§ TASK STATEMENT
Below are some records. Return exactly their lines from the one containing "Leucine in place of Phe107 changed" through the one containing "Isoleucine in place of Leu57, overlaid", and drop the pictures.

(Saved data entries)
-=-=-=-=-

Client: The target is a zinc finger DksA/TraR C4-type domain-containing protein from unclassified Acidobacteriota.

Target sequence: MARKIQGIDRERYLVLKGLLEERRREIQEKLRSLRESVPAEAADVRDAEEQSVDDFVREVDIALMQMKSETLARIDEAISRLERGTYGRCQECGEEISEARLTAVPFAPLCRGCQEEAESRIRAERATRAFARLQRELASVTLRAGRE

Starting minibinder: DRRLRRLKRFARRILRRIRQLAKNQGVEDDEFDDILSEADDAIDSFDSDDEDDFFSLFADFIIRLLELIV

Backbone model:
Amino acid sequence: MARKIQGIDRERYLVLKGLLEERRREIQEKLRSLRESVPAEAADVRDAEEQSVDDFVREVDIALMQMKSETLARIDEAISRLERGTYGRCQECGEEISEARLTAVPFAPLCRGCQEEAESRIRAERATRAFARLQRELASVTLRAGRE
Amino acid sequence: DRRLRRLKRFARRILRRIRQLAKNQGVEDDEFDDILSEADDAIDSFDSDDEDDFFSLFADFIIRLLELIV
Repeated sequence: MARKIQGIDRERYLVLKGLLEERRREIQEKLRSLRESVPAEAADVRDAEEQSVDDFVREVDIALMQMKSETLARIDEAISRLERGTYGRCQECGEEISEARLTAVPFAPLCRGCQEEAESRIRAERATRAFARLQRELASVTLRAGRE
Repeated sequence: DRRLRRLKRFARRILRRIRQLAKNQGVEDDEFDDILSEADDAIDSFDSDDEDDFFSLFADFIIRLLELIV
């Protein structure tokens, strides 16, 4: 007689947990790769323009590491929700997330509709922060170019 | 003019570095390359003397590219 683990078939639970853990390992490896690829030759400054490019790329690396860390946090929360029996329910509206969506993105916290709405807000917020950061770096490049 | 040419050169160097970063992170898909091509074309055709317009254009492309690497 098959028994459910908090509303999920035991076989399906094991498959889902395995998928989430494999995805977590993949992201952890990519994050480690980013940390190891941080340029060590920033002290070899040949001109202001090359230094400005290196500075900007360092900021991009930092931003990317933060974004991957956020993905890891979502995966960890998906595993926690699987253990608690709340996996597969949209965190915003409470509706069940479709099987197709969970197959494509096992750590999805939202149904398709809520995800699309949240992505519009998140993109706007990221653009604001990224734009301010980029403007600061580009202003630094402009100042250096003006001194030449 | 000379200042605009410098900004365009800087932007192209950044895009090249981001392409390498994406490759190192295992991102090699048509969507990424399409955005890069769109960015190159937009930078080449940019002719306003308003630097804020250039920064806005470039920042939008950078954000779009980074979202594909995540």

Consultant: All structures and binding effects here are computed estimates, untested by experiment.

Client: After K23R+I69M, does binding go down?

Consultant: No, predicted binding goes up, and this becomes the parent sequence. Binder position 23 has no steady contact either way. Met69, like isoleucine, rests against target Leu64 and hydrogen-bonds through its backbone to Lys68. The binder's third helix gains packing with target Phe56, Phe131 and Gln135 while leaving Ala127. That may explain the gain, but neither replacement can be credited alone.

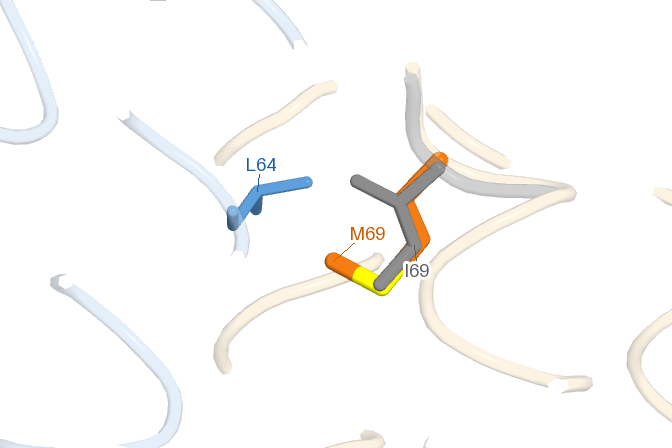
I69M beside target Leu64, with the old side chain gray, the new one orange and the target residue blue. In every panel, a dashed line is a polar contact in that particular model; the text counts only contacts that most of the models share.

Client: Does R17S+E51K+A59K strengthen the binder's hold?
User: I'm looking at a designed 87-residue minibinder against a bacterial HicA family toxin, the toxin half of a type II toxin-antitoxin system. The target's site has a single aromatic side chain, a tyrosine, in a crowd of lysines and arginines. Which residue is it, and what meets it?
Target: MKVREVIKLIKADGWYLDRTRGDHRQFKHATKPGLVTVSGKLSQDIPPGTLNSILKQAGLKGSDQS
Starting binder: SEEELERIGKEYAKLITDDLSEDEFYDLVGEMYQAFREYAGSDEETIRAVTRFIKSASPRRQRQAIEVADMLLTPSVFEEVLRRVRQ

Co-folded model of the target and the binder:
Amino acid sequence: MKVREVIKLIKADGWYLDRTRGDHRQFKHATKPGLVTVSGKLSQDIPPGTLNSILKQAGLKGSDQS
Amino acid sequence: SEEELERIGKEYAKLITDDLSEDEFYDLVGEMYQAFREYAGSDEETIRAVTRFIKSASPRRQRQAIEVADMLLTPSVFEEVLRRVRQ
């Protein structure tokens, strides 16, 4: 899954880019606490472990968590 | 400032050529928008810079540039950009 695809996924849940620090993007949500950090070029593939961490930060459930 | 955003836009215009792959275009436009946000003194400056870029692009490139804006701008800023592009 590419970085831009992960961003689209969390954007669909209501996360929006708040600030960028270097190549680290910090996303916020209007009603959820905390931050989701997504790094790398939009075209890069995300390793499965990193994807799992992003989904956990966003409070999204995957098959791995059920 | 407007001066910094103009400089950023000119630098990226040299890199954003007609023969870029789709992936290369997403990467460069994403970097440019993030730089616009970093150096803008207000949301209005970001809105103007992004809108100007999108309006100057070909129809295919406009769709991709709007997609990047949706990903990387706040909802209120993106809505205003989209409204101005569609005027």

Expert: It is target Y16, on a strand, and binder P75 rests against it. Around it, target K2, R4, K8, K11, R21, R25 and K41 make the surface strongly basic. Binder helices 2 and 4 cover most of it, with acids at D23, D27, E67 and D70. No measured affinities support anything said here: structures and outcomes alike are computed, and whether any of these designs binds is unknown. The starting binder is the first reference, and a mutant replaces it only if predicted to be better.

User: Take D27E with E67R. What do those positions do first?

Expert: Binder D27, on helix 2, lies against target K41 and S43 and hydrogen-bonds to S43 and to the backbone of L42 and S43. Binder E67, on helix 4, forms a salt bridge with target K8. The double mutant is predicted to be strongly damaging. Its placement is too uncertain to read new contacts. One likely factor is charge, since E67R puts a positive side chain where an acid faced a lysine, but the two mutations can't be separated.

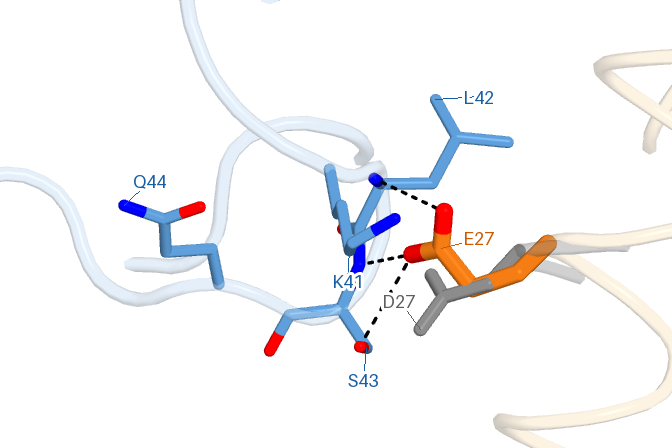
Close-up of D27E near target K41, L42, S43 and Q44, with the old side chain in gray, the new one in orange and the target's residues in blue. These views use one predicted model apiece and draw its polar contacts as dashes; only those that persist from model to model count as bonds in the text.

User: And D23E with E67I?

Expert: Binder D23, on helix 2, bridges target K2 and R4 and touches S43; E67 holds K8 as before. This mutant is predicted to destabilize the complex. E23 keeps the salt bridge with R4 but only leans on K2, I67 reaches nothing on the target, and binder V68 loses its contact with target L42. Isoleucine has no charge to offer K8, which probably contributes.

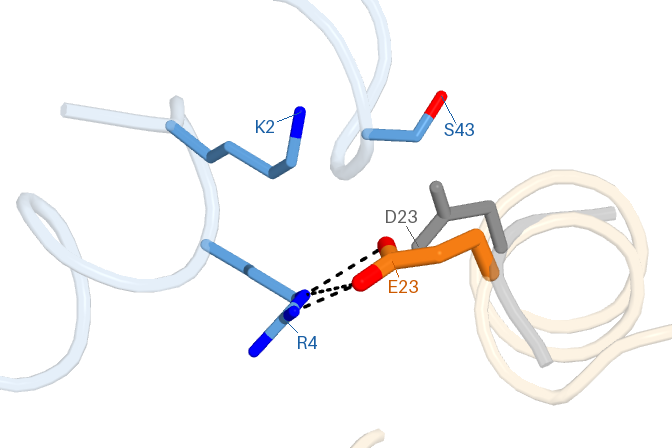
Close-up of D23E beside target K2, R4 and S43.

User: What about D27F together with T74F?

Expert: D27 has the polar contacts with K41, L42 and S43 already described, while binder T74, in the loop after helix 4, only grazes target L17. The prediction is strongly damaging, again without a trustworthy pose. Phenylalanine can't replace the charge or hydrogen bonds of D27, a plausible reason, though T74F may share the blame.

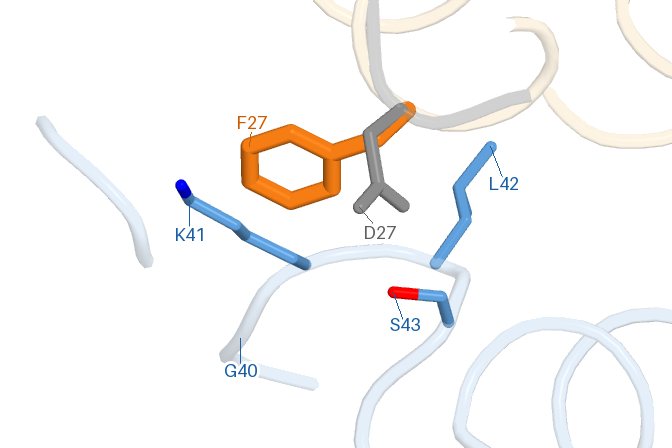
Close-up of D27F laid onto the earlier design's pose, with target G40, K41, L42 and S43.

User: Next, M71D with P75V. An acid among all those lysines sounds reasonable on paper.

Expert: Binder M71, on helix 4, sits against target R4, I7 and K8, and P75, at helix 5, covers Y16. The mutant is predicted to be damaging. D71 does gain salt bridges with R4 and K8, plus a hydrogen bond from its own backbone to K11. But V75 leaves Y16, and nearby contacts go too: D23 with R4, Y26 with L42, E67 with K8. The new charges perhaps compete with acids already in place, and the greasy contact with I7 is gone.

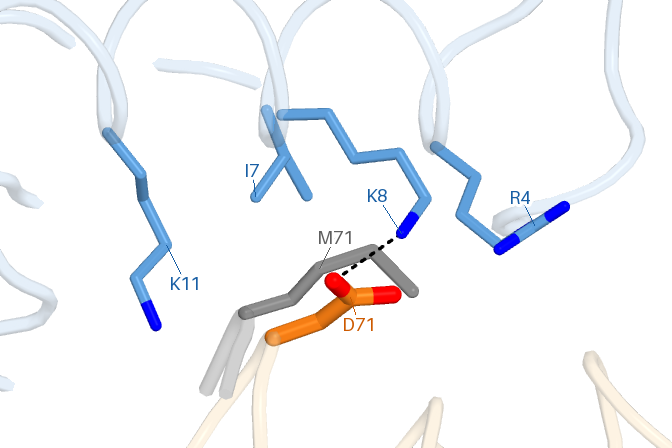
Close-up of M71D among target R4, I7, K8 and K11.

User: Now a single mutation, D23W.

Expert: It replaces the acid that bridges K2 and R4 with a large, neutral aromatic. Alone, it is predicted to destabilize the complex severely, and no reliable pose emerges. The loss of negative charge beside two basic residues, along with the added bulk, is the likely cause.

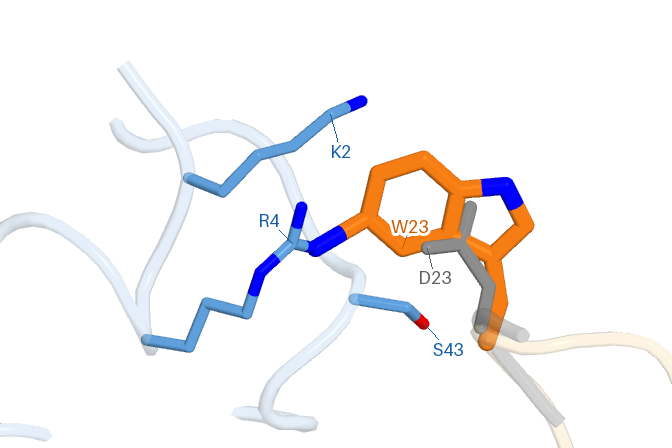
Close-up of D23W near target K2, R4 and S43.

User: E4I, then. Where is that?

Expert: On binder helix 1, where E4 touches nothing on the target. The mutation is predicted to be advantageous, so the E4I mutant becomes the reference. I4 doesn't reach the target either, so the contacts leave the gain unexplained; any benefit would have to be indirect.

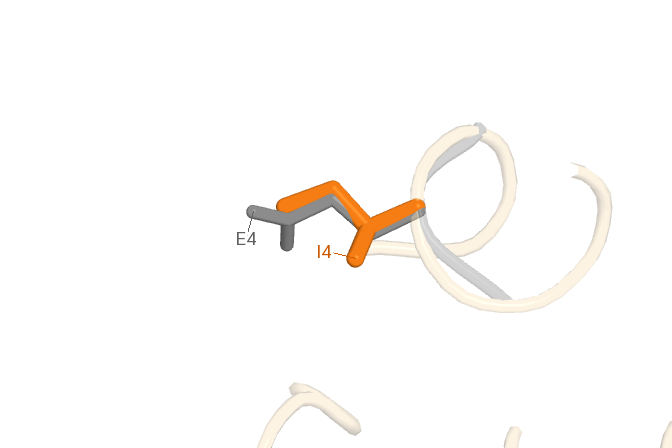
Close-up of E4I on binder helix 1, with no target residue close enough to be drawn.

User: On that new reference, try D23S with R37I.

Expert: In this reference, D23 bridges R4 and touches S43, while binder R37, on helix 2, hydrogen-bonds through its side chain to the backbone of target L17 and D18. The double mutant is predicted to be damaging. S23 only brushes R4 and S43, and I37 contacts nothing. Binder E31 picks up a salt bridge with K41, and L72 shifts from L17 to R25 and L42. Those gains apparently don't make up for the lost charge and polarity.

-=-=-=-=-

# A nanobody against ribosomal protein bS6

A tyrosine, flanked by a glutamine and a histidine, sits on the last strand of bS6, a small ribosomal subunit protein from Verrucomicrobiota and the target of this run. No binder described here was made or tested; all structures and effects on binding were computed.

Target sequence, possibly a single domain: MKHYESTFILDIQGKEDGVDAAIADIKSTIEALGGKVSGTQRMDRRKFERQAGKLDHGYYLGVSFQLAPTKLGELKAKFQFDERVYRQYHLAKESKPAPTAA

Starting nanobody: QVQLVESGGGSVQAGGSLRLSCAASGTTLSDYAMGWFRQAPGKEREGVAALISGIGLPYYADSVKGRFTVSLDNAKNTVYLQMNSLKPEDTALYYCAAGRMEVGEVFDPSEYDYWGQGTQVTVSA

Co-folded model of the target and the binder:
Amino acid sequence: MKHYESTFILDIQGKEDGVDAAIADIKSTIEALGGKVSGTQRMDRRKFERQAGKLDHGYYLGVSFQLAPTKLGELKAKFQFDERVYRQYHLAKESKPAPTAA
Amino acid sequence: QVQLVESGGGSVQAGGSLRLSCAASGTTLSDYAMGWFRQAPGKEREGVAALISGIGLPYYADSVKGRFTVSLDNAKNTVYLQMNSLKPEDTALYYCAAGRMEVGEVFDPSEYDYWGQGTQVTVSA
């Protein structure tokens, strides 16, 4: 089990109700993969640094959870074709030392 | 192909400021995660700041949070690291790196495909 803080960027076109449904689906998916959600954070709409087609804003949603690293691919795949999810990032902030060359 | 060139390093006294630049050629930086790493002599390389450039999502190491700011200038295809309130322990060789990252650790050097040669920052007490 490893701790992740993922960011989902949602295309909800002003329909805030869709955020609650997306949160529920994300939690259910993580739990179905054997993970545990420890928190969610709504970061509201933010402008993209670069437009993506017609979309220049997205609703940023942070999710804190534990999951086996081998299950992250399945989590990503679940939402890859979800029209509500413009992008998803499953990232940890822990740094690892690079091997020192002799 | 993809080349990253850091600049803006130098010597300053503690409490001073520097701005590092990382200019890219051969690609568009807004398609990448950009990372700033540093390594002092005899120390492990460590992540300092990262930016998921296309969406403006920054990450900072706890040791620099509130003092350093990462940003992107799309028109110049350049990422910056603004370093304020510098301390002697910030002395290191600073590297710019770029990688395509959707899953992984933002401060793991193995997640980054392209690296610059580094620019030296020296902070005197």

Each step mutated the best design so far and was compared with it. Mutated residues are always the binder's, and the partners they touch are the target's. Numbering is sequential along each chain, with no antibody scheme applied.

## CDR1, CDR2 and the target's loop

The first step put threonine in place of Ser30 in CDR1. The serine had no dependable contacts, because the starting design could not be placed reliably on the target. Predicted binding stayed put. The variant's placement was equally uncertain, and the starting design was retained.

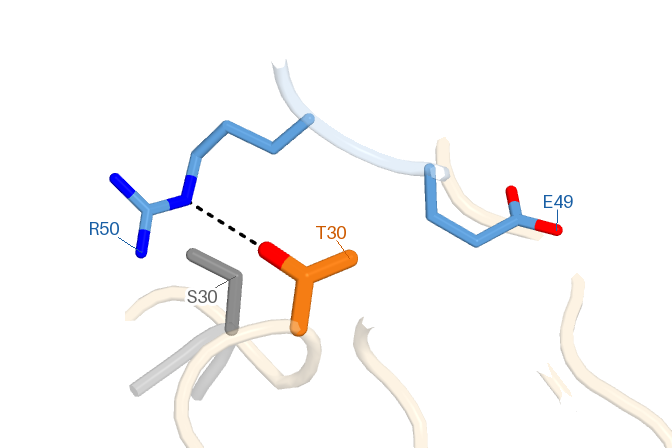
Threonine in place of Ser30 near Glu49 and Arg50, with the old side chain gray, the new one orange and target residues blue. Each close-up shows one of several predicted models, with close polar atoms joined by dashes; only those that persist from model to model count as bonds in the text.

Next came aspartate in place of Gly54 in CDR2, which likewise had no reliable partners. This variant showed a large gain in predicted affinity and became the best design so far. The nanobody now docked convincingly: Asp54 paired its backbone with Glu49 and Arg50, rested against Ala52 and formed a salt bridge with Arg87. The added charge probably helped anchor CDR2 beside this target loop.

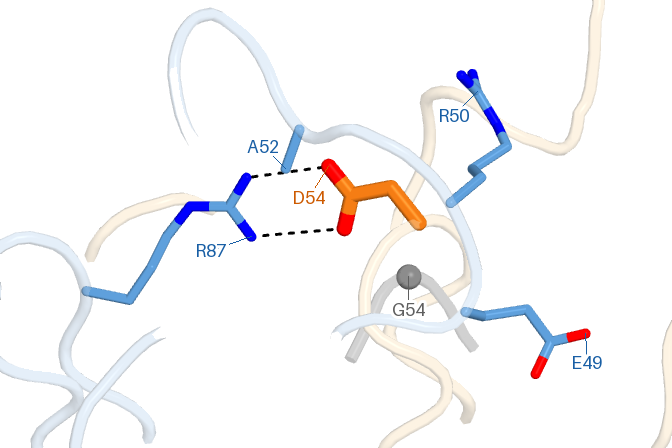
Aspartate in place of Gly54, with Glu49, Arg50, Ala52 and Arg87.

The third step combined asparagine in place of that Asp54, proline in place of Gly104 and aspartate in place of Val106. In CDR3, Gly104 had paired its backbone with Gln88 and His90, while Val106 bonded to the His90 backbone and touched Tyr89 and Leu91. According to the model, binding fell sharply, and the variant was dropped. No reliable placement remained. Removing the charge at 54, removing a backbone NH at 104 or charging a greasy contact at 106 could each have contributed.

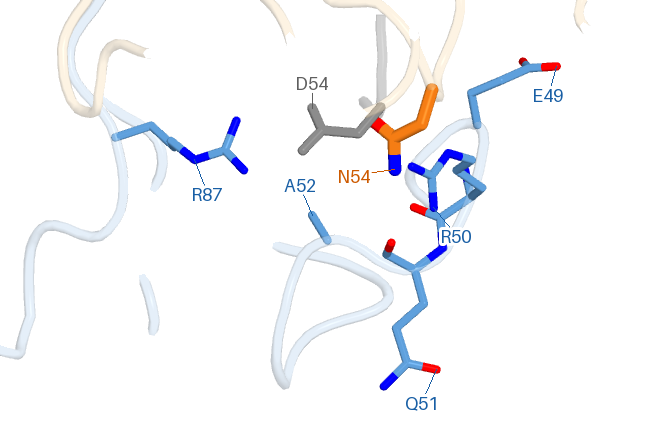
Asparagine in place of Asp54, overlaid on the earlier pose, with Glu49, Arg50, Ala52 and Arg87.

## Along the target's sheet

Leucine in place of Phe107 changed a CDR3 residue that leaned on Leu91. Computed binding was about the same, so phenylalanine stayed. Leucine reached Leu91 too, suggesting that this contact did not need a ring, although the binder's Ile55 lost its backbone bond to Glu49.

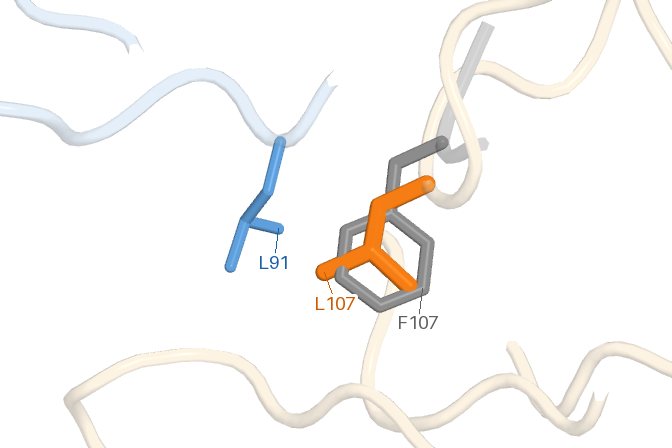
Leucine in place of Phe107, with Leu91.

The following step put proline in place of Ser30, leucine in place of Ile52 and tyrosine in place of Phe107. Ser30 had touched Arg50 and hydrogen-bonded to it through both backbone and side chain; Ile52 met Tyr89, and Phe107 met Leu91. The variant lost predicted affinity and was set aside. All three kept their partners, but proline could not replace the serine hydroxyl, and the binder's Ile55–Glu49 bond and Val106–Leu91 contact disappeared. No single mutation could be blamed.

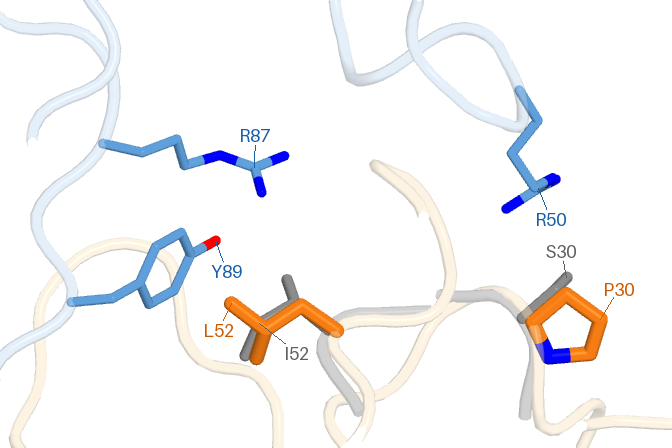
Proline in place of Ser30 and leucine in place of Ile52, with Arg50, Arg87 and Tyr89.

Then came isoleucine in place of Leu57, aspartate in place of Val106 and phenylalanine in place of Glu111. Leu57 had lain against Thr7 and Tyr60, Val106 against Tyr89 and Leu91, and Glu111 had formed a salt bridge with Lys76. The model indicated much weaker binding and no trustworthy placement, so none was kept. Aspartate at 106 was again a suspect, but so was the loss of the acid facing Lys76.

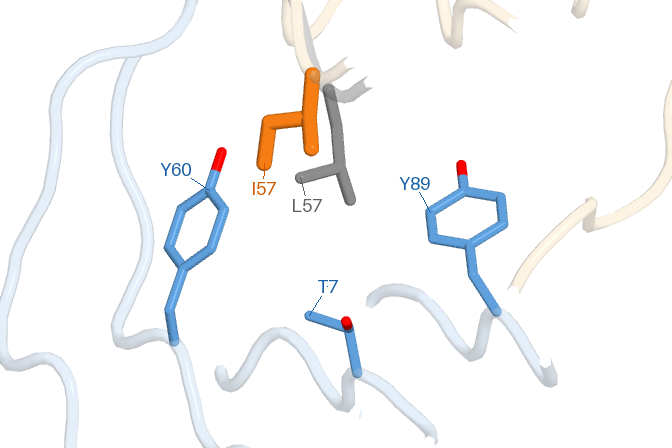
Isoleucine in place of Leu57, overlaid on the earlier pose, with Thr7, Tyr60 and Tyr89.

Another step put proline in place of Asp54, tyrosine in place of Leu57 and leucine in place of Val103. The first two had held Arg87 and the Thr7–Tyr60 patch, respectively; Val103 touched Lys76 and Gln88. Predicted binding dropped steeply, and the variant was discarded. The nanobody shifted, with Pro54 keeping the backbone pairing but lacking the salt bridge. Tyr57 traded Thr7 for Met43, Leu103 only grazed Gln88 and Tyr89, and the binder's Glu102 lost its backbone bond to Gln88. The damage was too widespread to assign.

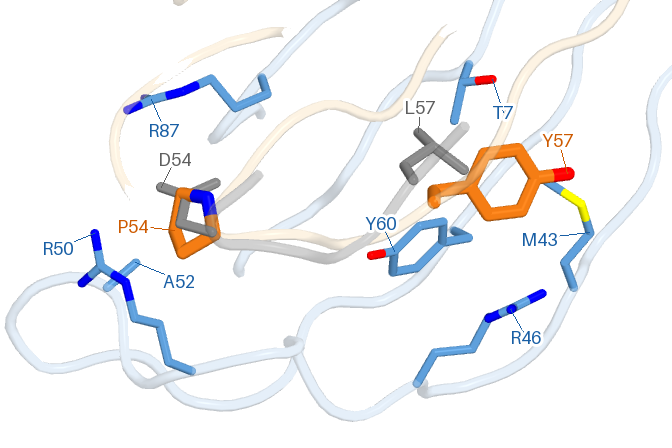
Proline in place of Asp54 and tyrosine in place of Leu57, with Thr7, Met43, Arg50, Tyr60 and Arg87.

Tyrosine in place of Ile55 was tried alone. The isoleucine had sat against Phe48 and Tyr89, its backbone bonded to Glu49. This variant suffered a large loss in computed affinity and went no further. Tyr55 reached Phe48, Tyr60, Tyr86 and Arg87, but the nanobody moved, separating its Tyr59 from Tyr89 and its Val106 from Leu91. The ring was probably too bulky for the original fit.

-=-=-=-=-

§ FINAL ANSWER
Leucine in place of Phe107 changed a CDR3 residue that leaned on Leu91. Computed binding was about the same, so phenylalanine stayed. Leucine reached Leu91 too, suggesting that this contact did not need a ring, although the binder's Ile55 lost its backbone bond to Glu49.

Leucine in place of Phe107, with Leu91.

The following step put proline in place of Ser30, leucine in place of Ile52 and tyrosine in place of Phe107. Ser30 had touched Arg50 and hydrogen-bonded to it through both backbone and side chain; Ile52 met Tyr89, and Phe107 met Leu91. The variant lost predicted affinity and was set aside. All three kept their partners, but proline could not replace the serine hydroxyl, and the binder's Ile55–Glu49 bond and Val106–Leu91 contact disappeared. No single mutation could be blamed.

Proline in place of Ser30 and leucine in place of Ile52, with Arg50, Arg87 and Tyr89.

Then came isoleucine in place of Leu57, aspartate in place of Val106 and phenylalanine in place of Glu111. Leu57 had lain against Thr7 and Tyr60, Val106 against Tyr89 and Leu91, and Glu111 had formed a salt bridge with Lys76. The model indicated much weaker binding and no trustworthy placement, so none was kept. Aspartate at 106 was again a suspect, but so was the loss of the acid facing Lys76.

Isoleucine in place of Leu57, overlaid on the earlier pose, with Thr7, Tyr60 and Tyr89.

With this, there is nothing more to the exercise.